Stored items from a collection
--
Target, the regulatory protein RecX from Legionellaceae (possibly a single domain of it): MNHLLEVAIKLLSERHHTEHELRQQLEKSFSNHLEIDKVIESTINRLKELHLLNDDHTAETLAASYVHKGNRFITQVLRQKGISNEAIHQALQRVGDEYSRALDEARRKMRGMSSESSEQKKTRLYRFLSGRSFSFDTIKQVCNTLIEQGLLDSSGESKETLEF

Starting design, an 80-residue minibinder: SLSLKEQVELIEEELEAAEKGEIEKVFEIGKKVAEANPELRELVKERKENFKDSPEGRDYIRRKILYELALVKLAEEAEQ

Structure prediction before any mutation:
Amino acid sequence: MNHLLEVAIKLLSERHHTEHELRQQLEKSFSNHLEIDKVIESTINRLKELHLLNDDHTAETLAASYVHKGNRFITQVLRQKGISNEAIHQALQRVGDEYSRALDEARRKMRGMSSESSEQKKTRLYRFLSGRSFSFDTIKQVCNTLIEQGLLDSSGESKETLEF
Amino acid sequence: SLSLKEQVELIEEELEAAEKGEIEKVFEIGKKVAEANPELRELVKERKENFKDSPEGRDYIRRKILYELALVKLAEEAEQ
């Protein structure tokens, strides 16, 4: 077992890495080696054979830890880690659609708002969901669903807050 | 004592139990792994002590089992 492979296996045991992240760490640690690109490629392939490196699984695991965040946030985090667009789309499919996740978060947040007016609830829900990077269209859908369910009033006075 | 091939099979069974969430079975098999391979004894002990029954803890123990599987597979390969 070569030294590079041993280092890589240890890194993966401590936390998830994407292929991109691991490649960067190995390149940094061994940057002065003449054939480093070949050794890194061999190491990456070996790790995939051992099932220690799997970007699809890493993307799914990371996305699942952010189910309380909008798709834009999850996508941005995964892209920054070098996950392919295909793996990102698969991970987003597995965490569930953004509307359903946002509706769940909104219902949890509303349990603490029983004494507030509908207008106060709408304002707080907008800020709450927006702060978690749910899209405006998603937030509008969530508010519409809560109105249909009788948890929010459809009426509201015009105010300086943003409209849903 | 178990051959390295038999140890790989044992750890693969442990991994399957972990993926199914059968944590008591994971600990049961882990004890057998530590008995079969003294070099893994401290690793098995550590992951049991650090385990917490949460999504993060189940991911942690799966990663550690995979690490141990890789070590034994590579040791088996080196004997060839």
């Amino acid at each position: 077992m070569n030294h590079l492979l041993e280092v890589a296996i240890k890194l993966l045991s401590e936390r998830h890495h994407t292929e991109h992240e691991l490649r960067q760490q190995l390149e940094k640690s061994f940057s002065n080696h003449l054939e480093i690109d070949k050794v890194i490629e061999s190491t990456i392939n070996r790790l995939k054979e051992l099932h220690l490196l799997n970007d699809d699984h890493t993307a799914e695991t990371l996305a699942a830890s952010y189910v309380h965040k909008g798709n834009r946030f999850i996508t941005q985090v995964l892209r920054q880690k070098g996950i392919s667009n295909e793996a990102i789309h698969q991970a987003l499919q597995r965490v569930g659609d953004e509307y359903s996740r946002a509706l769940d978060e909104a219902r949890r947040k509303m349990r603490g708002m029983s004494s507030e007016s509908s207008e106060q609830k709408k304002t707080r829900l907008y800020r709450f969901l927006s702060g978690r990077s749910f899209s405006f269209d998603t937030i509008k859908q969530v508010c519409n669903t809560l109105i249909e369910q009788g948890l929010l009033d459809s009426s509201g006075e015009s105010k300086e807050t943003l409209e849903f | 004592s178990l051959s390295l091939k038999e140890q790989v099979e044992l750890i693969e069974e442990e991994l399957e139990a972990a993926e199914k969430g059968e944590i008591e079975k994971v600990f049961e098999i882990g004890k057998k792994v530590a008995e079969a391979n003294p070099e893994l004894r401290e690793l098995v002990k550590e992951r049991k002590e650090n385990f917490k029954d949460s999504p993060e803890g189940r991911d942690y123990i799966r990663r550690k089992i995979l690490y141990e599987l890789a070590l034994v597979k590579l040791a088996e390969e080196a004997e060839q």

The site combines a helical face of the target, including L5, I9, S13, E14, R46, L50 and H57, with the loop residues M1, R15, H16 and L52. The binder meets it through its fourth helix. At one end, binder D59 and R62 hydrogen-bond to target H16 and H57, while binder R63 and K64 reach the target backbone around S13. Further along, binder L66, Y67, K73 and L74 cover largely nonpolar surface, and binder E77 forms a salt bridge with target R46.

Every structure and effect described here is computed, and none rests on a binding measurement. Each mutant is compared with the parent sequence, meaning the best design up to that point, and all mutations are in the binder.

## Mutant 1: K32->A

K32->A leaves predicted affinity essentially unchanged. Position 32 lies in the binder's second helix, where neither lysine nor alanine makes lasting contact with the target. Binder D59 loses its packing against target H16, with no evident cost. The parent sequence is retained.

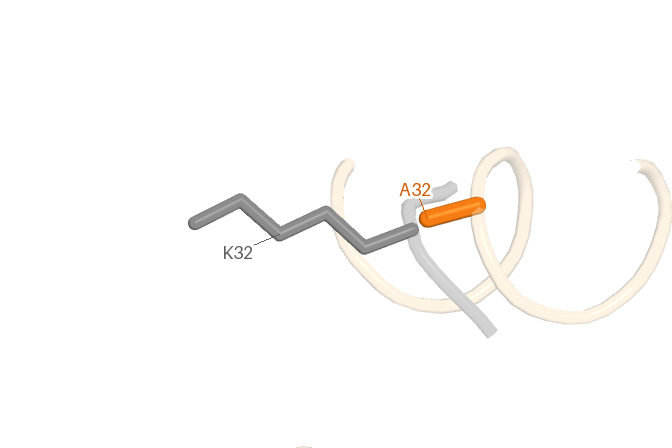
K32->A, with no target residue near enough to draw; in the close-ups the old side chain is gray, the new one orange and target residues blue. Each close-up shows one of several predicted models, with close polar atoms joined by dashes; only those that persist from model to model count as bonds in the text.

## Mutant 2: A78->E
--
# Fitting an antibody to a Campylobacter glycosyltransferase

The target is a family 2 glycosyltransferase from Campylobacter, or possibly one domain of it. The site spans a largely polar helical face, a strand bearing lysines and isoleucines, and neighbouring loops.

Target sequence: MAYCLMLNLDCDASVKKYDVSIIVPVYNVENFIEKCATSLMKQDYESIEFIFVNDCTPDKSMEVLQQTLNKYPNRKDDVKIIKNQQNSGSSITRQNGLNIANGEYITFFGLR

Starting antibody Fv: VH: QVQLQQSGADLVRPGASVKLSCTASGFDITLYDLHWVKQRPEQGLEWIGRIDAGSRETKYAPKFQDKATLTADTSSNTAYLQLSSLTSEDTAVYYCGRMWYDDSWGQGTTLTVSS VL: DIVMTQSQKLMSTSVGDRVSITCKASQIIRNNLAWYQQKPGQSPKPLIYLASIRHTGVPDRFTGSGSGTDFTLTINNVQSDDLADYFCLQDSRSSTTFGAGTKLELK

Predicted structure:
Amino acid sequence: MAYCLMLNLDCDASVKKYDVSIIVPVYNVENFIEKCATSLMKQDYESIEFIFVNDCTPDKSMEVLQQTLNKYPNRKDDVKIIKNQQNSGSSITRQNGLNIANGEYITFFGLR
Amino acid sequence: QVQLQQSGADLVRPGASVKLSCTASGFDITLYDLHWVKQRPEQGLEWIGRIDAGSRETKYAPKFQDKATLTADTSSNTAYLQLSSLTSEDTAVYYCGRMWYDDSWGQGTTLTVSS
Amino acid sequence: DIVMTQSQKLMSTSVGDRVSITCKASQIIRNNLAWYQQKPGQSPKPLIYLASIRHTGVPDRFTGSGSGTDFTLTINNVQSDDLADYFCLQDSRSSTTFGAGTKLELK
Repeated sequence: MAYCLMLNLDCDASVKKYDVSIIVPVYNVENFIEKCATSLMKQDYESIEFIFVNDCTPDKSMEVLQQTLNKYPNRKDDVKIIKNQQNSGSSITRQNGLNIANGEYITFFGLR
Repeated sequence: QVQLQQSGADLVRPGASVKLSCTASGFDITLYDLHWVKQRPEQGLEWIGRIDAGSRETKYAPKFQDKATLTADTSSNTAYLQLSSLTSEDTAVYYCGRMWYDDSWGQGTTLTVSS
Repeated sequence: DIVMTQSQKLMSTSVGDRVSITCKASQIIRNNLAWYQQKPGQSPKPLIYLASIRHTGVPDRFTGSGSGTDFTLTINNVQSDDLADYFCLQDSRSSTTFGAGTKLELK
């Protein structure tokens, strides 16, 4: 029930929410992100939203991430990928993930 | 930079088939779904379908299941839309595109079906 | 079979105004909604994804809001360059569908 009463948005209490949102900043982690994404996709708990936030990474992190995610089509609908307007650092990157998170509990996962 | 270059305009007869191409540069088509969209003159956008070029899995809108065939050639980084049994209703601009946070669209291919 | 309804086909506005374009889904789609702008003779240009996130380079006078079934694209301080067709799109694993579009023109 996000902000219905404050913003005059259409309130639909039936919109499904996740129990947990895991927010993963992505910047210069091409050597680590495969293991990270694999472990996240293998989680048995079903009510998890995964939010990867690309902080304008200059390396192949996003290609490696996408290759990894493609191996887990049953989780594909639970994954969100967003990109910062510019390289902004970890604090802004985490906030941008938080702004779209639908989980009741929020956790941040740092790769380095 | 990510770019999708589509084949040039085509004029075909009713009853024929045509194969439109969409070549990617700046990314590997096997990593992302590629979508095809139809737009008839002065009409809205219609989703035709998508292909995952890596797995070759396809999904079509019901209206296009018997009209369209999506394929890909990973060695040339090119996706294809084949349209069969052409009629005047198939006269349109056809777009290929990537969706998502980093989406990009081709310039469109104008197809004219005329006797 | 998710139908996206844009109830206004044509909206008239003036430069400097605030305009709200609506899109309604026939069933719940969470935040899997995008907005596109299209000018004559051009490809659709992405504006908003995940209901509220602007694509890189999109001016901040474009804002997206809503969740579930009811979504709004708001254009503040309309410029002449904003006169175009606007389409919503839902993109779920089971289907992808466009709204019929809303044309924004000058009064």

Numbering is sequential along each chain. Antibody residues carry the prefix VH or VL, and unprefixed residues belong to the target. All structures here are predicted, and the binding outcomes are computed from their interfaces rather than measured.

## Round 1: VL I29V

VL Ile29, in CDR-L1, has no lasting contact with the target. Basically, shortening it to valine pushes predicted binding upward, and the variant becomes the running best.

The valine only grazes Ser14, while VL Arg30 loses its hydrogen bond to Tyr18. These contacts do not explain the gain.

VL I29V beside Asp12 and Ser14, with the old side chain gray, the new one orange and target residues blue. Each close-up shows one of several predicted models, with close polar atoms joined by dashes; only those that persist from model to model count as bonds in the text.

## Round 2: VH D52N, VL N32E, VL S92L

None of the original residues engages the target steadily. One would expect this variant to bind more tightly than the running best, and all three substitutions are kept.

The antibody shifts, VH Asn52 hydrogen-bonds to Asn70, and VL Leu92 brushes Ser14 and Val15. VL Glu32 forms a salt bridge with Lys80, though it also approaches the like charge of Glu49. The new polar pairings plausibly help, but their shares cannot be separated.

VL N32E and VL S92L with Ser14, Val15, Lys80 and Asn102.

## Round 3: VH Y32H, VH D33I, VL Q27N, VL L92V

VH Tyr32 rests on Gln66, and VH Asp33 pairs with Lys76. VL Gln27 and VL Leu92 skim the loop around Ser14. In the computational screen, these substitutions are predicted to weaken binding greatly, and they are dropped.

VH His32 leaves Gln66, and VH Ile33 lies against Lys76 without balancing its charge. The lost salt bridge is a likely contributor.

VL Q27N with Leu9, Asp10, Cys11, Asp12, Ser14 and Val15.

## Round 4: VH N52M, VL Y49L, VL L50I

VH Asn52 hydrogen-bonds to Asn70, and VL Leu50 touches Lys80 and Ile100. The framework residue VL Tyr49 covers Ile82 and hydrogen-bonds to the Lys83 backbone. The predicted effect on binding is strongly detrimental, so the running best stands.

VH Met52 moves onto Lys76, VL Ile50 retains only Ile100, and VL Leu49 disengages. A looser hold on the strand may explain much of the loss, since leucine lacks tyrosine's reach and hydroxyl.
--
Going back to the entries above, set down exactly the lines that begin at the one with "VL I29V beside" and end at the one with "## Round 2: VH D52N, VL N32E, VL S92L", both included, and nothing else.

VL I29V beside Asp12 and Ser14, with the old side chain gray, the new one orange and target residues blue. Each close-up shows one of several predicted models, with close polar atoms joined by dashes; only those that persist from model to model count as bonds in the text.

## Round 2: VH D52N, VL N32E, VL S92L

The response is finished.